830 Poplar St - St Josephs Catholic Church


Rising 200 feet into the air, the twin cross-topped spires of St. Joseph's Catholic Church add great beauty to the skyline of downtown Macon.

This lovely old Romanesque, Neo-Gothic church was the realization of an earlier dream of 50 Catholic parishioners and their first priest, Father James Graham.  In 1841, this small group of Catholics had bought a Presbyterian church and started the first catholic parish in Macon, a town incorporated as a city only seventeen years earlier.

Actually, Catholic activity in the Middle Georgia area had its beginning in 1540 when Franciscan friars, accompanying the Spanish explorer, DeSoto, baptized two Indian boys on the banks of the Ocmulgee River.  This was the first known Christian Baptism east of the Mississippi River.

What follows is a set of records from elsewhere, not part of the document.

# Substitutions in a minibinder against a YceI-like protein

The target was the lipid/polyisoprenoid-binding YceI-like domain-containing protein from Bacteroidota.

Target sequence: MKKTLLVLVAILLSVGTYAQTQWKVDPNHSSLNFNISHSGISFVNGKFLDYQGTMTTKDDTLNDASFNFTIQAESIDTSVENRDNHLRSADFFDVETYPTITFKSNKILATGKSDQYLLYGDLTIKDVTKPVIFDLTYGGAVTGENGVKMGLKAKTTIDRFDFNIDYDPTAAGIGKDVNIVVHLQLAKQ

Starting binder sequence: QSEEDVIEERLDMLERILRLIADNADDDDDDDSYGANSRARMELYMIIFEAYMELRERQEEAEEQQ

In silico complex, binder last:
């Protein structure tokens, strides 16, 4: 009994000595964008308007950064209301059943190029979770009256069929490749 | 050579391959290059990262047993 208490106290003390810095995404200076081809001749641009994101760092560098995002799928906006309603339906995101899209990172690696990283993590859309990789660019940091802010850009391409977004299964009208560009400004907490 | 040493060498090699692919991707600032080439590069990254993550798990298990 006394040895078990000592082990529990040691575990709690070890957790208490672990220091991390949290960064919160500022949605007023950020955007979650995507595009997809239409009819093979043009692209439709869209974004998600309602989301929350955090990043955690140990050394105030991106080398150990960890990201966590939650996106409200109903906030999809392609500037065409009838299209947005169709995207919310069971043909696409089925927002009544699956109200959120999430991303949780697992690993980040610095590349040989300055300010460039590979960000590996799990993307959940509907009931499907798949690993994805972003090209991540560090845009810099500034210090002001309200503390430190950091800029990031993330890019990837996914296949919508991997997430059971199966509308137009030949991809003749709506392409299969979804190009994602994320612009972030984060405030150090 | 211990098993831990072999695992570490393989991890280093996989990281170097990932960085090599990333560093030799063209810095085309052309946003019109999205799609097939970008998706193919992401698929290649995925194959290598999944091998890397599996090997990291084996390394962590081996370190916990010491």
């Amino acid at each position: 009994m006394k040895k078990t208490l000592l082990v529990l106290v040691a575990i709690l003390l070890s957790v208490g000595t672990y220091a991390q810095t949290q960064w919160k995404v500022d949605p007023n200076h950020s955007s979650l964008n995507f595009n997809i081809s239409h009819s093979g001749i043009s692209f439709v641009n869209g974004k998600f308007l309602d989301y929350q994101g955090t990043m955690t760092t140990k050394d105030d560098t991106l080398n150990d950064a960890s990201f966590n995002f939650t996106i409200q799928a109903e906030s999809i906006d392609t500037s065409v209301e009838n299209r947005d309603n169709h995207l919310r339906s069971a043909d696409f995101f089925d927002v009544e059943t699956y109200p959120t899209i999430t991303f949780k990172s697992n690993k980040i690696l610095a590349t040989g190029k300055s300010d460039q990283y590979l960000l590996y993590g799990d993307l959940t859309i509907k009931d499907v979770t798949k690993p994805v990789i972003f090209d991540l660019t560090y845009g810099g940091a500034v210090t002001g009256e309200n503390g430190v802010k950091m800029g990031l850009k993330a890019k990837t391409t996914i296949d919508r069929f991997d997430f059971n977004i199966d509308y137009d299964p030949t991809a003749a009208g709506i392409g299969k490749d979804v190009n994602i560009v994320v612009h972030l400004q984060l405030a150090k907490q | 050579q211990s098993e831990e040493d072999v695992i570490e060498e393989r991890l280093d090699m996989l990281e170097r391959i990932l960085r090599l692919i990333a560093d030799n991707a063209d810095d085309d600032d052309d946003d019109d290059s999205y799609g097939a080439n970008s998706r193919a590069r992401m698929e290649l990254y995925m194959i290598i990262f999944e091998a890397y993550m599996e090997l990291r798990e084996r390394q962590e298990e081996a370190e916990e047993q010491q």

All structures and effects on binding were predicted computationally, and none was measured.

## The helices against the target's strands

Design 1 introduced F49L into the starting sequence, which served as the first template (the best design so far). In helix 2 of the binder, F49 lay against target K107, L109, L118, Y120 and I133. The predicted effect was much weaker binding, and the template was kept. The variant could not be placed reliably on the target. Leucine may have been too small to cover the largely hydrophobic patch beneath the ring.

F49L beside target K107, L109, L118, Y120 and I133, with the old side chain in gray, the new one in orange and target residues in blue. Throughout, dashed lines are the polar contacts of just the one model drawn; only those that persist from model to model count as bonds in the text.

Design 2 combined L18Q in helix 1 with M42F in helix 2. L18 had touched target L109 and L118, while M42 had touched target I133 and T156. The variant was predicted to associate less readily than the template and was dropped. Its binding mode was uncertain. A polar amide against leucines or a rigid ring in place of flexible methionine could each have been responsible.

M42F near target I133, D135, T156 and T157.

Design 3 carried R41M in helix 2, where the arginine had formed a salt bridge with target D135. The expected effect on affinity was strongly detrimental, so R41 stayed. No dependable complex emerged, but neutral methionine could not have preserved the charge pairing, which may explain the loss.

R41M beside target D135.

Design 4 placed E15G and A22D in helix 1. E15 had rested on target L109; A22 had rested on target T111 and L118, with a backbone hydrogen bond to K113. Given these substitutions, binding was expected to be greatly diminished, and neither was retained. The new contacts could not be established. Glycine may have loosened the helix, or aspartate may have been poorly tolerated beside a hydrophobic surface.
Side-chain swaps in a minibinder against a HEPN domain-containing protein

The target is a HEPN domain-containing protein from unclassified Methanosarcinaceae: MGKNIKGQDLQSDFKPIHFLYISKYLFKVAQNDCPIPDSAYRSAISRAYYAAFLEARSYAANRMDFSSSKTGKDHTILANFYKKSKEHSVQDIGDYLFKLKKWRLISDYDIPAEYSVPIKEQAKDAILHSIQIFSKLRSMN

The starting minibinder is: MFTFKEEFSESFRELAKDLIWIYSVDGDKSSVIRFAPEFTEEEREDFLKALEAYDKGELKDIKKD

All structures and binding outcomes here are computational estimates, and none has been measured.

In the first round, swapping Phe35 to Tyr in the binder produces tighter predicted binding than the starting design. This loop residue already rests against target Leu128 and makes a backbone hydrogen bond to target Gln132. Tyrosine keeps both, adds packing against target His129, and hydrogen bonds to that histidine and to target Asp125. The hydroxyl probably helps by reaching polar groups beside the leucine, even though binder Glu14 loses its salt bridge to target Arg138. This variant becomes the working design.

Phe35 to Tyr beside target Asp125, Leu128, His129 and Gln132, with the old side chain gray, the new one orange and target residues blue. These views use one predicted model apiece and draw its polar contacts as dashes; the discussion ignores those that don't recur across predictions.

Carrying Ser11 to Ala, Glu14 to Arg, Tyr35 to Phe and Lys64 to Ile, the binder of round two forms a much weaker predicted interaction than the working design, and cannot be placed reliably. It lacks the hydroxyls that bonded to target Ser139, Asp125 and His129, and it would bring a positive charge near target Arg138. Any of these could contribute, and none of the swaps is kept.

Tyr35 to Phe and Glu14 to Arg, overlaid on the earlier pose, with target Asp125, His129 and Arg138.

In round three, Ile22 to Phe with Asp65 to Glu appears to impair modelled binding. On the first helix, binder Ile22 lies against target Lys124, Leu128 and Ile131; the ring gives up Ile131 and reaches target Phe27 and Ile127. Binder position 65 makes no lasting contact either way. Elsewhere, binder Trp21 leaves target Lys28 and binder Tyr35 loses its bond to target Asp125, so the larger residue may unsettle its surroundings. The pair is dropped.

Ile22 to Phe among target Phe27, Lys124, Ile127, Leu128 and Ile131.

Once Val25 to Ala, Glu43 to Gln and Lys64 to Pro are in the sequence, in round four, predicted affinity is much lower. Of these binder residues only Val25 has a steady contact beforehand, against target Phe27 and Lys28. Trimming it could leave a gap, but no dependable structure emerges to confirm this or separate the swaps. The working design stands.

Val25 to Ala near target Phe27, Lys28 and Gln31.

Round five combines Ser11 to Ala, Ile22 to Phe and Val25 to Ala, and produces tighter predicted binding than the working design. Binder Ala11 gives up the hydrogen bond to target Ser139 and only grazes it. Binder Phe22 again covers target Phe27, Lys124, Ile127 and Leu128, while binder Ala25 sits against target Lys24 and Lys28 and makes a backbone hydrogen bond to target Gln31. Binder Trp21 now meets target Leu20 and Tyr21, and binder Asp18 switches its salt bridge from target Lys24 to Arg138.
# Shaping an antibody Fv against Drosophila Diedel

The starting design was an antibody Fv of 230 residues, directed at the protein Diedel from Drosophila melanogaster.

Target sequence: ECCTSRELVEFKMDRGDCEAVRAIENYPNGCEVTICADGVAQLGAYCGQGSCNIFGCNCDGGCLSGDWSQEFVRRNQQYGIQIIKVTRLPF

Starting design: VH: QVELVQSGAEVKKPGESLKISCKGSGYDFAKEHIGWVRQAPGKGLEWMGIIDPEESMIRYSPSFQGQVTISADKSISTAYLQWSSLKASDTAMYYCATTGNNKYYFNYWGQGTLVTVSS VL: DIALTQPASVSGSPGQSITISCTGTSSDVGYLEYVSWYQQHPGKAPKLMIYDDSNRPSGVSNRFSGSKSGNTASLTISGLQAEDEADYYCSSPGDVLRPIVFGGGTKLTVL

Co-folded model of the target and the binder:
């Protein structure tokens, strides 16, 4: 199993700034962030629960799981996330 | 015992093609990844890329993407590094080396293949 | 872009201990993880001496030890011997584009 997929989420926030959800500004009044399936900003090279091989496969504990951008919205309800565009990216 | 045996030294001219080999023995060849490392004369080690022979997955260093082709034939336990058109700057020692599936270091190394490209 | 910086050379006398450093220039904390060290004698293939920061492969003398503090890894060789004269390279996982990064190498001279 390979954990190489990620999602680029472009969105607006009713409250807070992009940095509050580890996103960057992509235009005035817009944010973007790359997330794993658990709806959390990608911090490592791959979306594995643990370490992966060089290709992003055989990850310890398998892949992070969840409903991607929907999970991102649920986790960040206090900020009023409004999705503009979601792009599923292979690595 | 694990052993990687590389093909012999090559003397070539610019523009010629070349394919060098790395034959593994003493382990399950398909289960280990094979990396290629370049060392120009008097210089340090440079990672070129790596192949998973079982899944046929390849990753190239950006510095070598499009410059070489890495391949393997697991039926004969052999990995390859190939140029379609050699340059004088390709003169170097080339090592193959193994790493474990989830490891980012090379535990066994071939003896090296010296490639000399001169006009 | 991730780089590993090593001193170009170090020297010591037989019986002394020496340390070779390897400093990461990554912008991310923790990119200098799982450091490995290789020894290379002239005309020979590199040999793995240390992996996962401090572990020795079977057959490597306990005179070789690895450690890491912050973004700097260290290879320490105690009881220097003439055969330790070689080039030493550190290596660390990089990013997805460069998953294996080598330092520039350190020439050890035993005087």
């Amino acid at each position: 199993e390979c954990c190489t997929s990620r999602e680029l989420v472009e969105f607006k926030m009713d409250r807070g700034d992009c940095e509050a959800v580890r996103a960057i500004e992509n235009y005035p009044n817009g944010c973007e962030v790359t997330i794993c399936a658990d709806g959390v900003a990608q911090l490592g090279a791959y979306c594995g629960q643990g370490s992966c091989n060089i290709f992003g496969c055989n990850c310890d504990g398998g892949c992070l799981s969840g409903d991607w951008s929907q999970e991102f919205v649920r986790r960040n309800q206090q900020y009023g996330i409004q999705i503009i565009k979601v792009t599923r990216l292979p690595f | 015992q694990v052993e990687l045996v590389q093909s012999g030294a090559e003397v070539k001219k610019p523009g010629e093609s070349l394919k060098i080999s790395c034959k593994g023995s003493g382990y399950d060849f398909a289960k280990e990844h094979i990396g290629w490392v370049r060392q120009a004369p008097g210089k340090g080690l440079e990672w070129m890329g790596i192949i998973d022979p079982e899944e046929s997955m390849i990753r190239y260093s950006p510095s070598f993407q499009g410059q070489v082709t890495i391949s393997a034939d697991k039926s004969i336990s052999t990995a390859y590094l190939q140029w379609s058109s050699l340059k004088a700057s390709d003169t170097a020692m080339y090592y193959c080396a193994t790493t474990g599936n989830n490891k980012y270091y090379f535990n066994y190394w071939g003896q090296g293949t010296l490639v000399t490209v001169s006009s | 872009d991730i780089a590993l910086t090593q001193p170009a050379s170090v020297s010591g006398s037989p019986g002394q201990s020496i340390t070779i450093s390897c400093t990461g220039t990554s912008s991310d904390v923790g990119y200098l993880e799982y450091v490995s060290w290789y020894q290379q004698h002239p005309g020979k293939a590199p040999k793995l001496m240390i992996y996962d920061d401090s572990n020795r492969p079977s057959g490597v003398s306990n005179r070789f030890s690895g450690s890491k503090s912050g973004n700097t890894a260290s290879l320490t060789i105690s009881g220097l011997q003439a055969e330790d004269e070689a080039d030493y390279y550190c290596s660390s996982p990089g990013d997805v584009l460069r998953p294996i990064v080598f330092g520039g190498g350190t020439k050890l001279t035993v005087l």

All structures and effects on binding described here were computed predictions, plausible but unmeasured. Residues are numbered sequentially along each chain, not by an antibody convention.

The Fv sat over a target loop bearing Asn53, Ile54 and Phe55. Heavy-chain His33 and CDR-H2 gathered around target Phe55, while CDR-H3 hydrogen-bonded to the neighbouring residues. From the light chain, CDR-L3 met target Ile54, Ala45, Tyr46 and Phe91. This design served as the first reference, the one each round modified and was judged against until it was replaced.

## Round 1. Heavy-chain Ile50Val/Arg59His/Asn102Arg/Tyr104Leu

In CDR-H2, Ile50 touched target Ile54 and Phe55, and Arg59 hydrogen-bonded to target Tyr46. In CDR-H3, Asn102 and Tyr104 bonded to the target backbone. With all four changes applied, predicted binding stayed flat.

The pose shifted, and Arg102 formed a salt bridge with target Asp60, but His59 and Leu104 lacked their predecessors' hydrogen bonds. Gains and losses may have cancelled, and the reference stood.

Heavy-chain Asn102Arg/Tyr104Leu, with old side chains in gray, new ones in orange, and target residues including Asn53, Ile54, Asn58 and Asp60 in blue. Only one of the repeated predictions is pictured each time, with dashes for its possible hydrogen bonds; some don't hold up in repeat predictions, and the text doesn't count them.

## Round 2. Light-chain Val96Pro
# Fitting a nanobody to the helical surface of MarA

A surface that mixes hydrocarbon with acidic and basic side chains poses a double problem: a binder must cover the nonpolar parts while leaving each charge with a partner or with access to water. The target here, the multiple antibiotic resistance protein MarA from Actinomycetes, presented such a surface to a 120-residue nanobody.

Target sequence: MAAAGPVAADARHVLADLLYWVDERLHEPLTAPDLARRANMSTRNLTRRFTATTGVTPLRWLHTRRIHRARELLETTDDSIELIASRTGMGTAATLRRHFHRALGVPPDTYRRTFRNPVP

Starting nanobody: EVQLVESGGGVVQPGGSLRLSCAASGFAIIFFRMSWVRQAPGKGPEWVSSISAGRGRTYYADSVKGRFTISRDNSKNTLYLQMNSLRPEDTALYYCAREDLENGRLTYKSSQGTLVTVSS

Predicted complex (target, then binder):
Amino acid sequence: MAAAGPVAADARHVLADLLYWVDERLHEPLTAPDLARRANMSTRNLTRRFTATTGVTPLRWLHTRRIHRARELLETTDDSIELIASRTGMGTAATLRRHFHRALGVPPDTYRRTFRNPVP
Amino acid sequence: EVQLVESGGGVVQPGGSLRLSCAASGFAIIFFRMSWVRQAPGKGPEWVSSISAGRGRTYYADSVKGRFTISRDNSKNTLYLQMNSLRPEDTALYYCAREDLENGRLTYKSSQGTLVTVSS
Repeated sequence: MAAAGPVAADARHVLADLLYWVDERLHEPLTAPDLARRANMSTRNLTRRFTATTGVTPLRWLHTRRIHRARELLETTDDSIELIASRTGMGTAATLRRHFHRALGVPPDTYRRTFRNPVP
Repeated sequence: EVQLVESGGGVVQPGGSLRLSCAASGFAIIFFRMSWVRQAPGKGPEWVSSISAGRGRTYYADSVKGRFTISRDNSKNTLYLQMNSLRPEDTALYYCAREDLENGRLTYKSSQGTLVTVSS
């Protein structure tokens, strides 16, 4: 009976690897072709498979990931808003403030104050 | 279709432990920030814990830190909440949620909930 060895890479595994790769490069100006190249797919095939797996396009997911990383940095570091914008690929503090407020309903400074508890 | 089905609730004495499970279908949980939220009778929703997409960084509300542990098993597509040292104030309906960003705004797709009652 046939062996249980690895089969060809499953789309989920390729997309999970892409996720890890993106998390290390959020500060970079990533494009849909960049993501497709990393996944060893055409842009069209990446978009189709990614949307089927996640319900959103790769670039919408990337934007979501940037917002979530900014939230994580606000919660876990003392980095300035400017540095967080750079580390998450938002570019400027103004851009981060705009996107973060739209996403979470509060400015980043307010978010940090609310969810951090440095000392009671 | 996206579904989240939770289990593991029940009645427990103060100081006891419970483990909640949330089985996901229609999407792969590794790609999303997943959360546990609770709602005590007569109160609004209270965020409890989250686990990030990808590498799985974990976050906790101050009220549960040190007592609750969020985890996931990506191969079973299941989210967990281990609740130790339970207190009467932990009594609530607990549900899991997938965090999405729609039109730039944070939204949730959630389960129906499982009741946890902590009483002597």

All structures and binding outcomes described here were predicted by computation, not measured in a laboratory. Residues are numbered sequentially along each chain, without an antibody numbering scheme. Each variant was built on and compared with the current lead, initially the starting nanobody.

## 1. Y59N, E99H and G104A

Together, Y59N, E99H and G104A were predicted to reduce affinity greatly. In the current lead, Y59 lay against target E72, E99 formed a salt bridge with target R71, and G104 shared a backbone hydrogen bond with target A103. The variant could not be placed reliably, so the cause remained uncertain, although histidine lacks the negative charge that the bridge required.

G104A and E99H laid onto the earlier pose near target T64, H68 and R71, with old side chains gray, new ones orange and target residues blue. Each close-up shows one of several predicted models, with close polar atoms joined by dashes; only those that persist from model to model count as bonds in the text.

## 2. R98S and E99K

There were twelve pastors after Farther Graham before another church was acquired.  Father James O'Neill, the pastor in 1865, found that the church was too small for his growing congregation and purchased another Presbyterian church, this time on Fourth Street between Walnut and Ocmulgee (now Riverside Drive).  The Bishop of Savannah sent pastors to St. Joseph's Church until 1887, when he asked Jesuits to come from New Orleans to Macon to staff St. Joseph's and to take over the school which the Diocese had begun in 1876, Pio Nono College. One Macon thoroughfare (Pio Nono Avenue) is a reminder of the school named after Pope Pius IX. (Pio Nono is Italian for Pius Ninth).